→ **Exercise**
Set down exactly the lines below, starting at the one that contains "# A minibinder" and ending at the one that contains "The starting design", with both of those lines included and nothing else.

[Items from a data source]
• • • • • • •
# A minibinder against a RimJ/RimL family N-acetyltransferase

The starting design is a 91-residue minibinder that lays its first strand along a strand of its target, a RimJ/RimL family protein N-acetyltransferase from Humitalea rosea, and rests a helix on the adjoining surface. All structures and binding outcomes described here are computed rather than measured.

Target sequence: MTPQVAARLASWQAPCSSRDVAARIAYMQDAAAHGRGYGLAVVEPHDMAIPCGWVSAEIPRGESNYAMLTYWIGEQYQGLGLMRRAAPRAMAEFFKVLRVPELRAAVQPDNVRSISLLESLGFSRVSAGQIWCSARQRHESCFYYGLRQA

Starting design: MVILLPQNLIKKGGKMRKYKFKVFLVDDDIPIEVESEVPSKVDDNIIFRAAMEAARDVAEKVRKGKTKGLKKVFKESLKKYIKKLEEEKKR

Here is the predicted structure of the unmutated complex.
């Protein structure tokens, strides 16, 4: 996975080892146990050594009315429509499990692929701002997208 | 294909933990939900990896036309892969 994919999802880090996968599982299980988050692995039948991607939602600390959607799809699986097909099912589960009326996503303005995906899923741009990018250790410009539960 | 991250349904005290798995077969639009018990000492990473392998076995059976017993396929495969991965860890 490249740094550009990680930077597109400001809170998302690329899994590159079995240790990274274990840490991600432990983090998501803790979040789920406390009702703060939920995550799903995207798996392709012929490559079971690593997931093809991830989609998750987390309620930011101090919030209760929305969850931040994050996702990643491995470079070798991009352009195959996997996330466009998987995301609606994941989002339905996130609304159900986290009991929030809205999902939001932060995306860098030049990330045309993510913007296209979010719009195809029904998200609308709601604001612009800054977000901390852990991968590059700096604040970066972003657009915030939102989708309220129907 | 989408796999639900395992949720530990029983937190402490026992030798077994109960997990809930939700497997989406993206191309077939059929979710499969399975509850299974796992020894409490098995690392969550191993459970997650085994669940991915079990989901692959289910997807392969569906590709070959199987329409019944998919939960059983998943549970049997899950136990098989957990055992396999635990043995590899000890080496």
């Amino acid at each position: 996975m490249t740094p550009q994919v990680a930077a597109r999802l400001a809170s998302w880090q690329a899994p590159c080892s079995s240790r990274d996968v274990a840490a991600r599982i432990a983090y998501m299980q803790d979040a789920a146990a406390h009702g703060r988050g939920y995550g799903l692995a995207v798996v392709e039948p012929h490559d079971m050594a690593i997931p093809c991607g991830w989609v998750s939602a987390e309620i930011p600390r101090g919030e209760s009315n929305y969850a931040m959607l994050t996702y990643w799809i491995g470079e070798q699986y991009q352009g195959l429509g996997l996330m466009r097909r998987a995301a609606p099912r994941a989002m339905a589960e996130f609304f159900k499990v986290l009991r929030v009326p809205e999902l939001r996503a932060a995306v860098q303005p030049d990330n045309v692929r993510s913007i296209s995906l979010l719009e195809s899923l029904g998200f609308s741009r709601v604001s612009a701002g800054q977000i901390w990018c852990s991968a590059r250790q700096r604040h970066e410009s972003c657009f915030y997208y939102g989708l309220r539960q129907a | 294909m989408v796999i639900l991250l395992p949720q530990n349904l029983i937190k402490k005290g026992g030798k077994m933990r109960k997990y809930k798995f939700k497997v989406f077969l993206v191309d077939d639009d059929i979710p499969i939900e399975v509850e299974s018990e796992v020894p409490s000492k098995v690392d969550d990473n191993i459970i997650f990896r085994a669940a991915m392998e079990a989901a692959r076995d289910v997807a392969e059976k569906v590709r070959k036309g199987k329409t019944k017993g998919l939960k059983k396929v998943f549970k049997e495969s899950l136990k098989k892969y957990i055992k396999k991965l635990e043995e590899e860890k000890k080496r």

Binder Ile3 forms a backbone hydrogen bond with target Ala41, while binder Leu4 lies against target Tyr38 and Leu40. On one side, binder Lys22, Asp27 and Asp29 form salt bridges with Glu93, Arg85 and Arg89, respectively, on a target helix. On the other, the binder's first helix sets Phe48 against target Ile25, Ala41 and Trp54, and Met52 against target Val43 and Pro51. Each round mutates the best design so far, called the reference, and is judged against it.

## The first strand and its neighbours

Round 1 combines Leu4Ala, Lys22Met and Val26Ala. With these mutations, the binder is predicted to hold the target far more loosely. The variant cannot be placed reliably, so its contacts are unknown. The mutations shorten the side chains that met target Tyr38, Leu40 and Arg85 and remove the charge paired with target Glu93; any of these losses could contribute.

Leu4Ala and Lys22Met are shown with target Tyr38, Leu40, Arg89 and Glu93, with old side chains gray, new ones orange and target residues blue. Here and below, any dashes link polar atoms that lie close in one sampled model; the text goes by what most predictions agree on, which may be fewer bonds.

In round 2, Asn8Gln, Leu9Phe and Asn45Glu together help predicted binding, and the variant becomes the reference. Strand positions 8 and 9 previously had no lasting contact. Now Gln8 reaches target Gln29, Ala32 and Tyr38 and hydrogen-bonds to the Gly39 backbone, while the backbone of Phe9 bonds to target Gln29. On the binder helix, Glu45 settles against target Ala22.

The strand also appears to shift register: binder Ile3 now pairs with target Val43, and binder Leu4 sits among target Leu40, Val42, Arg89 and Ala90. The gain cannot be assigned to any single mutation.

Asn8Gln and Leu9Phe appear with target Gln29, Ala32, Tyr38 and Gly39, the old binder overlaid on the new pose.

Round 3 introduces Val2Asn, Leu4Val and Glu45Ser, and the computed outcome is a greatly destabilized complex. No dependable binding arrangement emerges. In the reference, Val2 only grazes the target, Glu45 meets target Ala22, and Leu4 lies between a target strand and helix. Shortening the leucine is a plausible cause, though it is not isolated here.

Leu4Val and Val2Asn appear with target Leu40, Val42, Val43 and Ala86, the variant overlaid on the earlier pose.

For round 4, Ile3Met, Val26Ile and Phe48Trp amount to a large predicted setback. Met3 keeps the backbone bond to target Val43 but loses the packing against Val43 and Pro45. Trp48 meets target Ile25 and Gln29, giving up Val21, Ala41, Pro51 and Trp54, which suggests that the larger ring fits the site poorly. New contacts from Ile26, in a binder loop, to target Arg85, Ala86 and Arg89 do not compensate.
• • • • • • •
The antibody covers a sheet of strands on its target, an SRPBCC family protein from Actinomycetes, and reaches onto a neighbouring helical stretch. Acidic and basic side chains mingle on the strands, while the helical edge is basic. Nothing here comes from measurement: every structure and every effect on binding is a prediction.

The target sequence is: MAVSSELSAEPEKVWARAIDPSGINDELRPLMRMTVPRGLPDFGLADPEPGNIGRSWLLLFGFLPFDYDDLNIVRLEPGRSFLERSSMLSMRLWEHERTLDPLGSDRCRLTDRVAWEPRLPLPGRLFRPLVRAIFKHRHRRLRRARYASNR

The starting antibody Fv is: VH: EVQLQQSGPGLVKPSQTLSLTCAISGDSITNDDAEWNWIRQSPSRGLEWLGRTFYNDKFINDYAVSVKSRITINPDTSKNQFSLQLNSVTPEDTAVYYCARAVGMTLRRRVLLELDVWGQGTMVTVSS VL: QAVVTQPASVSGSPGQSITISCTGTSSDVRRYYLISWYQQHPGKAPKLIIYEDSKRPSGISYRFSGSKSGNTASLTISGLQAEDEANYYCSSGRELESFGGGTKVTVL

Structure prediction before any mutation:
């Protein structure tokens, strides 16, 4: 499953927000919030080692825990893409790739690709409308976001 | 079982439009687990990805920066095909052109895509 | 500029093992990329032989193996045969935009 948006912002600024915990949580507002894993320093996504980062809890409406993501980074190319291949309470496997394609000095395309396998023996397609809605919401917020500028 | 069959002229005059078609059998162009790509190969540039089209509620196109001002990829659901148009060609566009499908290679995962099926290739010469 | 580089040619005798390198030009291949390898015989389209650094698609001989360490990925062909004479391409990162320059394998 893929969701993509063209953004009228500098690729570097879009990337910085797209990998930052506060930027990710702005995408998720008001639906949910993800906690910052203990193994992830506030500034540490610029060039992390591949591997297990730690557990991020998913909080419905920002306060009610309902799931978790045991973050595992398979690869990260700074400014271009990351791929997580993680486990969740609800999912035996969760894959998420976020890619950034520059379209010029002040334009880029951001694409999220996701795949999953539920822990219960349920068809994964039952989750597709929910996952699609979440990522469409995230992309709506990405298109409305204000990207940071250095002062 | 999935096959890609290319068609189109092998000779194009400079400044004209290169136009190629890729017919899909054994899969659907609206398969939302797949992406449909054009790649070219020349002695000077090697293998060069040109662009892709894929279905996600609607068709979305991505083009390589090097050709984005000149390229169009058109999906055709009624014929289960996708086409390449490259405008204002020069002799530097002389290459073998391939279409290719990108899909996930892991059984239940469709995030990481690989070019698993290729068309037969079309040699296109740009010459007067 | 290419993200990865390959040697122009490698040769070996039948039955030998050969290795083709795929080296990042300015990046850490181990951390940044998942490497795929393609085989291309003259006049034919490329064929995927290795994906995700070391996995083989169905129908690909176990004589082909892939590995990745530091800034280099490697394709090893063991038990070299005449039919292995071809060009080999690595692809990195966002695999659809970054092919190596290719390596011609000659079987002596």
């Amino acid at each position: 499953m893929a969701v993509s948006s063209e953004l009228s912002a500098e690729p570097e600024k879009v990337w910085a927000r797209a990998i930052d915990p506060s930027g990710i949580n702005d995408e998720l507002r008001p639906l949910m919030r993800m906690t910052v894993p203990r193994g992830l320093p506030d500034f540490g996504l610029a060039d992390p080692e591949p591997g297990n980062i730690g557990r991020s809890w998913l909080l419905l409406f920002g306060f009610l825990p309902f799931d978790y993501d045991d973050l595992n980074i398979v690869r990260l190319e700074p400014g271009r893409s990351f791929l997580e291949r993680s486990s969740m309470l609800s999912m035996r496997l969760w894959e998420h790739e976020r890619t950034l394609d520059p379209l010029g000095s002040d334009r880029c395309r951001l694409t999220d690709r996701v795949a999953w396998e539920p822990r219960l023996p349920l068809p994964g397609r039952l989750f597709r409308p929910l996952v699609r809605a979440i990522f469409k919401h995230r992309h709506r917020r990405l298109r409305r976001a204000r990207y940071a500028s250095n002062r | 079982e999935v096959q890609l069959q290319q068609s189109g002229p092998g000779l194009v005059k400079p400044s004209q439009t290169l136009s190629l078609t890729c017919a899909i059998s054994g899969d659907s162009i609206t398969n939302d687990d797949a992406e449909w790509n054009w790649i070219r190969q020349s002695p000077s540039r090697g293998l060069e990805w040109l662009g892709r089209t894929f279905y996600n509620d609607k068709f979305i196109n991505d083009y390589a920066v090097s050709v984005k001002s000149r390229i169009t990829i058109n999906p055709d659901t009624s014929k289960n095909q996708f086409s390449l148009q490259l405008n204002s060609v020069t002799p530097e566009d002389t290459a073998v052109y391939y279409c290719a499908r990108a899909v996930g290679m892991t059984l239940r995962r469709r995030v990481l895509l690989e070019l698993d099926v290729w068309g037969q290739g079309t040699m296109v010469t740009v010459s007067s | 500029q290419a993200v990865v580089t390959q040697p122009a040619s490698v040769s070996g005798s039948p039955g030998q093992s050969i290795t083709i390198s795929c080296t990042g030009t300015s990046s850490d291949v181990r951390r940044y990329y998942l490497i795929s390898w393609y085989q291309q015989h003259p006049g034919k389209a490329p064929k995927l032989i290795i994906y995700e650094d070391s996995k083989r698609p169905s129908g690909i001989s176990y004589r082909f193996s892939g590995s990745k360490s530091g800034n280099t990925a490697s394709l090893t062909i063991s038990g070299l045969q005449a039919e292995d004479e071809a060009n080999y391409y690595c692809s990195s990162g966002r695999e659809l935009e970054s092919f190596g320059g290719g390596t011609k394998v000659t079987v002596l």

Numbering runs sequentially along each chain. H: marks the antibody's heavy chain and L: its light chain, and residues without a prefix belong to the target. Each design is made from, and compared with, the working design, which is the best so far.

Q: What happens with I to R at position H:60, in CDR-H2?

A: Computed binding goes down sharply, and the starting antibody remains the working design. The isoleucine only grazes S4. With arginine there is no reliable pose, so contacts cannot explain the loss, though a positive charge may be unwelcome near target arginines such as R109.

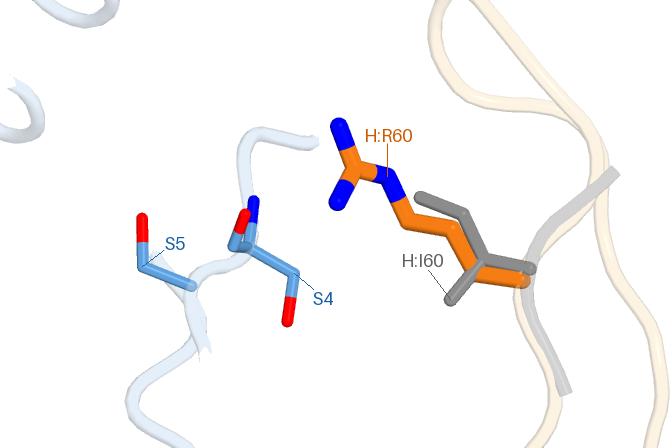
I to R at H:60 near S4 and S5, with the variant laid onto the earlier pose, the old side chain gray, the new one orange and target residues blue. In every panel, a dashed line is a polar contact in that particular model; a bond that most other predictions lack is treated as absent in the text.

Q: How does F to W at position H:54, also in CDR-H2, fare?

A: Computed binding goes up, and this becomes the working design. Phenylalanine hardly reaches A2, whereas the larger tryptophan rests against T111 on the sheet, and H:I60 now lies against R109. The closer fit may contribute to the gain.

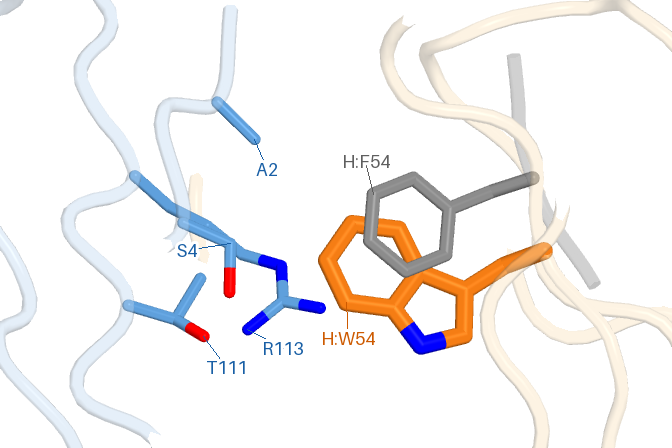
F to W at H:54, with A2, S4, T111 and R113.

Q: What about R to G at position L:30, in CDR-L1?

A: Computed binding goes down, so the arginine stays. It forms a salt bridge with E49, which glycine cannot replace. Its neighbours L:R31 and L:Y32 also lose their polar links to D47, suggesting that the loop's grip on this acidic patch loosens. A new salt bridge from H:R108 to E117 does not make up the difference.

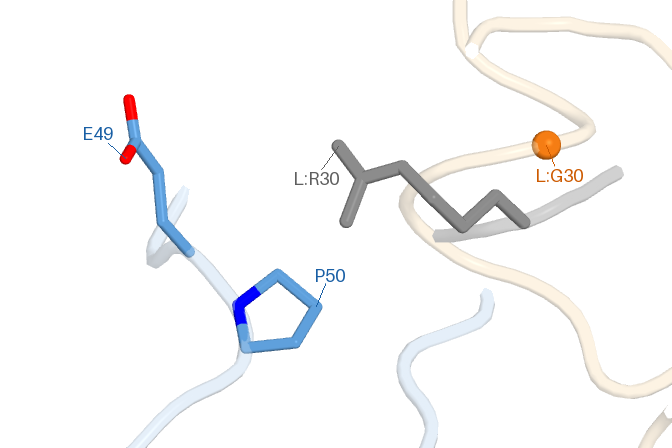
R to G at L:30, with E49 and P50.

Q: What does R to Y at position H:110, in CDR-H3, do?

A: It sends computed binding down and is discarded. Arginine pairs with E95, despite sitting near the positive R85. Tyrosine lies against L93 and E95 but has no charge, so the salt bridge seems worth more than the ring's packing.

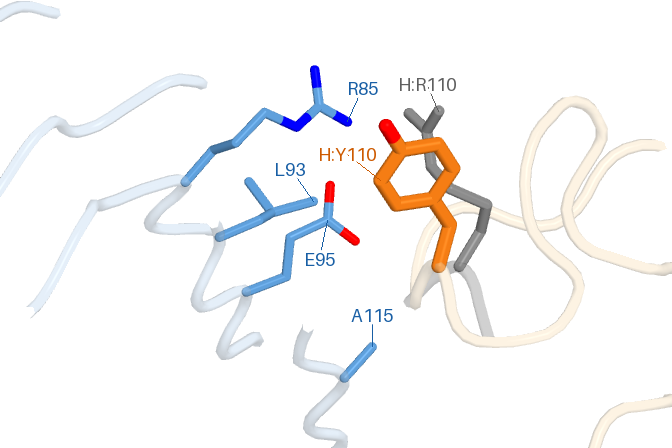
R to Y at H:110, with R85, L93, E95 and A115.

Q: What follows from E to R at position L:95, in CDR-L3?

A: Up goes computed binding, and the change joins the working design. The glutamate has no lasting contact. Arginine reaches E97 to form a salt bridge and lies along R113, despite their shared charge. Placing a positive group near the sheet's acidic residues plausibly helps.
• • • • • • •
→ **Exercise answer**
# A minibinder against a RimJ/RimL family N-acetyltransferase

The starting design is a 91-residue minibinder that lays its first strand along a strand of its target, a RimJ/RimL family protein N-acetyltransferase from Humitalea rosea, and rests a helix on the adjoining surface. All structures and binding outcomes described here are computed rather than measured.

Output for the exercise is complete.